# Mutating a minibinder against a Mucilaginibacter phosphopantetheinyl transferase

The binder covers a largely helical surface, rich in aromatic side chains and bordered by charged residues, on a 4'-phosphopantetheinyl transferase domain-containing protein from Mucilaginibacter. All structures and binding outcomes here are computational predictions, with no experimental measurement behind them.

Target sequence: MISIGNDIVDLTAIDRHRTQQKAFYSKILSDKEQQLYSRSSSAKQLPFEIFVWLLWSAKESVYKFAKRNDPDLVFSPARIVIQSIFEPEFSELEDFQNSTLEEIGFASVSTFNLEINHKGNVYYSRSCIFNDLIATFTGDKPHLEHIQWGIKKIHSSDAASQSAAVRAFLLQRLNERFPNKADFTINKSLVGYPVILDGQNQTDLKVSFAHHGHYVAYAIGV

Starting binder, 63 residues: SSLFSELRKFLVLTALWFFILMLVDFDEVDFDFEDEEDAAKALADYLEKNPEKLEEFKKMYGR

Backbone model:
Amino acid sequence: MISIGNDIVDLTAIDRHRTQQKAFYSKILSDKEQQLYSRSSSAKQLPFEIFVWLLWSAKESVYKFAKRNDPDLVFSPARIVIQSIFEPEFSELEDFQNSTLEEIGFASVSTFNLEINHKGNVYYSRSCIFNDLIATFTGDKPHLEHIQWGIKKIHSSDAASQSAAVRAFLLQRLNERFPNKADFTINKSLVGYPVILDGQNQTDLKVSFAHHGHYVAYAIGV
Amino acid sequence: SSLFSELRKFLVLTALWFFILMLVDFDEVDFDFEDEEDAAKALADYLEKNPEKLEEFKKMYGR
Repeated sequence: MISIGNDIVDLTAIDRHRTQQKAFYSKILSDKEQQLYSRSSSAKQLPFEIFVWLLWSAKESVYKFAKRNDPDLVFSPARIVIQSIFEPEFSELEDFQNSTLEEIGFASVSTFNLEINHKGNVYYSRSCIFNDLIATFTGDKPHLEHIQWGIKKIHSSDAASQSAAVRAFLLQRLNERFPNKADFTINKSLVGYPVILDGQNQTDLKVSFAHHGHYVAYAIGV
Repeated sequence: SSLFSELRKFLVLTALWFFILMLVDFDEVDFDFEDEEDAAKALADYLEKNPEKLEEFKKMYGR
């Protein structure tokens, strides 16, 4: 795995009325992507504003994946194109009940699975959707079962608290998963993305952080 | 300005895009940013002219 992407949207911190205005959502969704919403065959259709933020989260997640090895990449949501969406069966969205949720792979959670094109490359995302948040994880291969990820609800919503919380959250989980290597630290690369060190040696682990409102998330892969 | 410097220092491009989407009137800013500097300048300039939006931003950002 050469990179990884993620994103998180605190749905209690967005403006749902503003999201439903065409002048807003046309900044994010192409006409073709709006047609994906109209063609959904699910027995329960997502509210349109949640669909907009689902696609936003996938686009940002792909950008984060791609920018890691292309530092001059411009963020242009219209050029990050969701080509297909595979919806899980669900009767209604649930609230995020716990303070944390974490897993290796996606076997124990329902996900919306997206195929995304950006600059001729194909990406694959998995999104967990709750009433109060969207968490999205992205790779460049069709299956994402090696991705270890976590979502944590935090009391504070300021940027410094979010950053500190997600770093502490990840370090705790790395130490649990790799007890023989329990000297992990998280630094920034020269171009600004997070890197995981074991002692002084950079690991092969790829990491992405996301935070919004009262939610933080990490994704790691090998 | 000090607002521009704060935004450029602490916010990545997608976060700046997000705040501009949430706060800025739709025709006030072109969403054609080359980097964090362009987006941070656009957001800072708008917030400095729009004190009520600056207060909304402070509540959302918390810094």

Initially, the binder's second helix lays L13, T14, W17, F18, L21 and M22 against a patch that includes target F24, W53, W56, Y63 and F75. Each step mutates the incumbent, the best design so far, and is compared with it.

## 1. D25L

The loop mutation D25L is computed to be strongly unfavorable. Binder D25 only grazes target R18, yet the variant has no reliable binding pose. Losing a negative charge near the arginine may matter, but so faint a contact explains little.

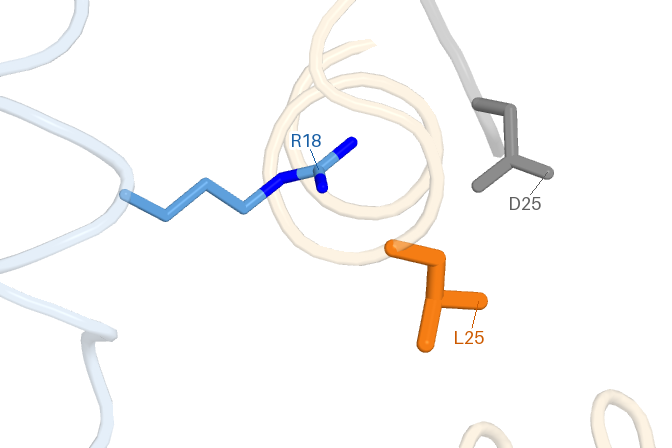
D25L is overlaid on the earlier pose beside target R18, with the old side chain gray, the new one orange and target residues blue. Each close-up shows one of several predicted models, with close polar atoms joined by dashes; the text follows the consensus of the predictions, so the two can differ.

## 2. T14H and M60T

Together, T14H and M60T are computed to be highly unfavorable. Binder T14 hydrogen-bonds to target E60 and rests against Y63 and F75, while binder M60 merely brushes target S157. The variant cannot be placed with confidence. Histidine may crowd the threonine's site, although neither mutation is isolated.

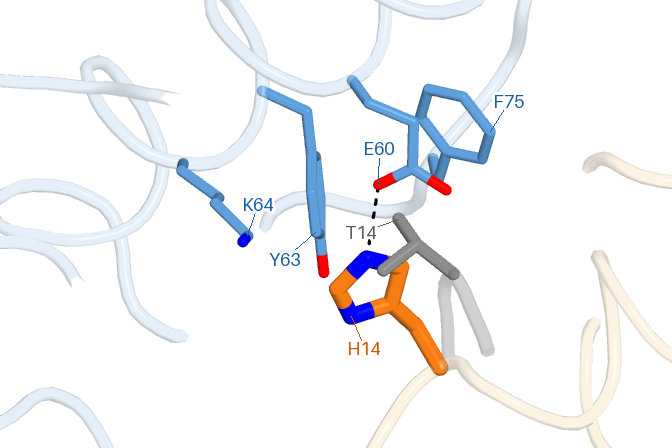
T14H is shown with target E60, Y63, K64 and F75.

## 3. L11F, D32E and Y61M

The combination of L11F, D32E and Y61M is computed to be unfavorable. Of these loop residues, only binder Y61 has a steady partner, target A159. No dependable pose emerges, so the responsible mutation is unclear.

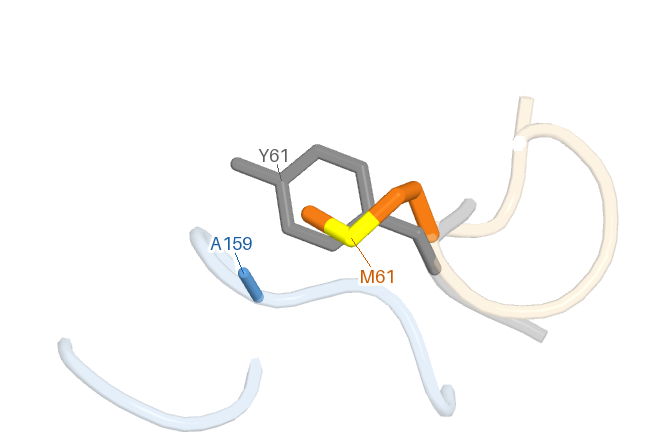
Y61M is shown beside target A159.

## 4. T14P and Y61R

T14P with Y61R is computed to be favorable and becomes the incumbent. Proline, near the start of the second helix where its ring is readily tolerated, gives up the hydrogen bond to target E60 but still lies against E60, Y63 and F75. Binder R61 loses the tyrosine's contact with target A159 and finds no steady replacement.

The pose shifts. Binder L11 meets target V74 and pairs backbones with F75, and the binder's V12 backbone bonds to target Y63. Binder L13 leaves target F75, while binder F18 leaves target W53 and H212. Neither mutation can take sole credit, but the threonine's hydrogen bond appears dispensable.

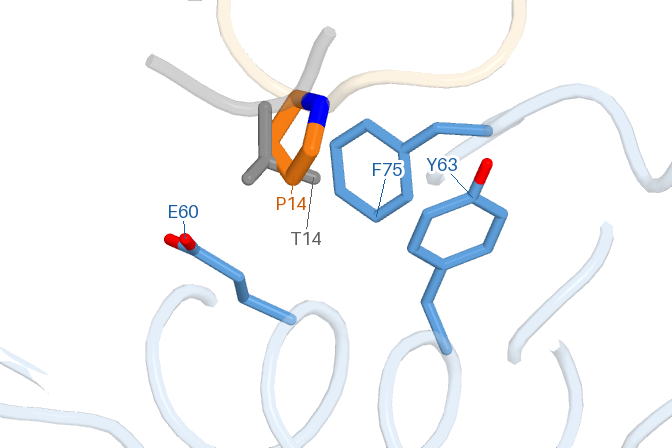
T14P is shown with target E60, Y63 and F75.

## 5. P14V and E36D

================================

> _AIM OF THE TASK_: The records must come back exactly, with their pictures removed.

> _WORKED SOLUTION_:
# Mutating a minibinder against a Mucilaginibacter phosphopantetheinyl transferase

The binder covers a largely helical surface, rich in aromatic side chains and bordered by charged residues, on a 4'-phosphopantetheinyl transferase domain-containing protein from Mucilaginibacter. All structures and binding outcomes here are computational predictions, with no experimental measurement behind them.

Target sequence: MISIGNDIVDLTAIDRHRTQQKAFYSKILSDKEQQLYSRSSSAKQLPFEIFVWLLWSAKESVYKFAKRNDPDLVFSPARIVIQSIFEPEFSELEDFQNSTLEEIGFASVSTFNLEINHKGNVYYSRSCIFNDLIATFTGDKPHLEHIQWGIKKIHSSDAASQSAAVRAFLLQRLNERFPNKADFTINKSLVGYPVILDGQNQTDLKVSFAHHGHYVAYAIGV

Starting binder, 63 residues: SSLFSELRKFLVLTALWFFILMLVDFDEVDFDFEDEEDAAKALADYLEKNPEKLEEFKKMYGR

Backbone model:
Amino acid sequence: MISIGNDIVDLTAIDRHRTQQKAFYSKILSDKEQQLYSRSSSAKQLPFEIFVWLLWSAKESVYKFAKRNDPDLVFSPARIVIQSIFEPEFSELEDFQNSTLEEIGFASVSTFNLEINHKGNVYYSRSCIFNDLIATFTGDKPHLEHIQWGIKKIHSSDAASQSAAVRAFLLQRLNERFPNKADFTINKSLVGYPVILDGQNQTDLKVSFAHHGHYVAYAIGV
Amino acid sequence: SSLFSELRKFLVLTALWFFILMLVDFDEVDFDFEDEEDAAKALADYLEKNPEKLEEFKKMYGR
Repeated sequence: MISIGNDIVDLTAIDRHRTQQKAFYSKILSDKEQQLYSRSSSAKQLPFEIFVWLLWSAKESVYKFAKRNDPDLVFSPARIVIQSIFEPEFSELEDFQNSTLEEIGFASVSTFNLEINHKGNVYYSRSCIFNDLIATFTGDKPHLEHIQWGIKKIHSSDAASQSAAVRAFLLQRLNERFPNKADFTINKSLVGYPVILDGQNQTDLKVSFAHHGHYVAYAIGV
Repeated sequence: SSLFSELRKFLVLTALWFFILMLVDFDEVDFDFEDEEDAAKALADYLEKNPEKLEEFKKMYGR
């Protein structure tokens, strides 16, 4: 795995009325992507504003994946194109009940699975959707079962608290998963993305952080 | 300005895009940013002219 992407949207911190205005959502969704919403065959259709933020989260997640090895990449949501969406069966969205949720792979959670094109490359995302948040994880291969990820609800919503919380959250989980290597630290690369060190040696682990409102998330892969 | 410097220092491009989407009137800013500097300048300039939006931003950002 050469990179990884993620994103998180605190749905209690967005403006749902503003999201439903065409002048807003046309900044994010192409006409073709709006047609994906109209063609959904699910027995329960997502509210349109949640669909907009689902696609936003996938686009940002792909950008984060791609920018890691292309530092001059411009963020242009219209050029990050969701080509297909595979919806899980669900009767209604649930609230995020716990303070944390974490897993290796996606076997124990329902996900919306997206195929995304950006600059001729194909990406694959998995999104967990709750009433109060969207968490999205992205790779460049069709299956994402090696991705270890976590979502944590935090009391504070300021940027410094979010950053500190997600770093502490990840370090705790790395130490649990790799007890023989329990000297992990998280630094920034020269171009600004997070890197995981074991002692002084950079690991092969790829990491992405996301935070919004009262939610933080990490994704790691090998 | 000090607002521009704060935004450029602490916010990545997608976060700046997000705040501009949430706060800025739709025709006030072109969403054609080359980097964090362009987006941070656009957001800072708008917030400095729009004190009520600056207060909304402070509540959302918390810094």

Initially, the binder's second helix lays L13, T14, W17, F18, L21 and M22 against a patch that includes target F24, W53, W56, Y63 and F75. Each step mutates the incumbent, the best design so far, and is compared with it.

## 1. D25L

The loop mutation D25L is computed to be strongly unfavorable. Binder D25 only grazes target R18, yet the variant has no reliable binding pose. Losing a negative charge near the arginine may matter, but so faint a contact explains little.

D25L is overlaid on the earlier pose beside target R18, with the old side chain gray, the new one orange and target residues blue. Each close-up shows one of several predicted models, with close polar atoms joined by dashes; the text follows the consensus of the predictions, so the two can differ.

## 2. T14H and M60T

Together, T14H and M60T are computed to be highly unfavorable. Binder T14 hydrogen-bonds to target E60 and rests against Y63 and F75, while binder M60 merely brushes target S157. The variant cannot be placed with confidence. Histidine may crowd the threonine's site, although neither mutation is isolated.

T14H is shown with target E60, Y63, K64 and F75.

## 3. L11F, D32E and Y61M

The combination of L11F, D32E and Y61M is computed to be unfavorable. Of these loop residues, only binder Y61 has a steady partner, target A159. No dependable pose emerges, so the responsible mutation is unclear.

Y61M is shown beside target A159.

## 4. T14P and Y61R

T14P with Y61R is computed to be favorable and becomes the incumbent. Proline, near the start of the second helix where its ring is readily tolerated, gives up the hydrogen bond to target E60 but still lies against E60, Y63 and F75. Binder R61 loses the tyrosine's contact with target A159 and finds no steady replacement.

The pose shifts. Binder L11 meets target V74 and pairs backbones with F75, and the binder's V12 backbone bonds to target Y63. Binder L13 leaves target F75, while binder F18 leaves target W53 and H212. Neither mutation can take sole credit, but the threonine's hydrogen bond appears dispensable.

T14P is shown with target E60, Y63 and F75.

## 5. P14V and E36D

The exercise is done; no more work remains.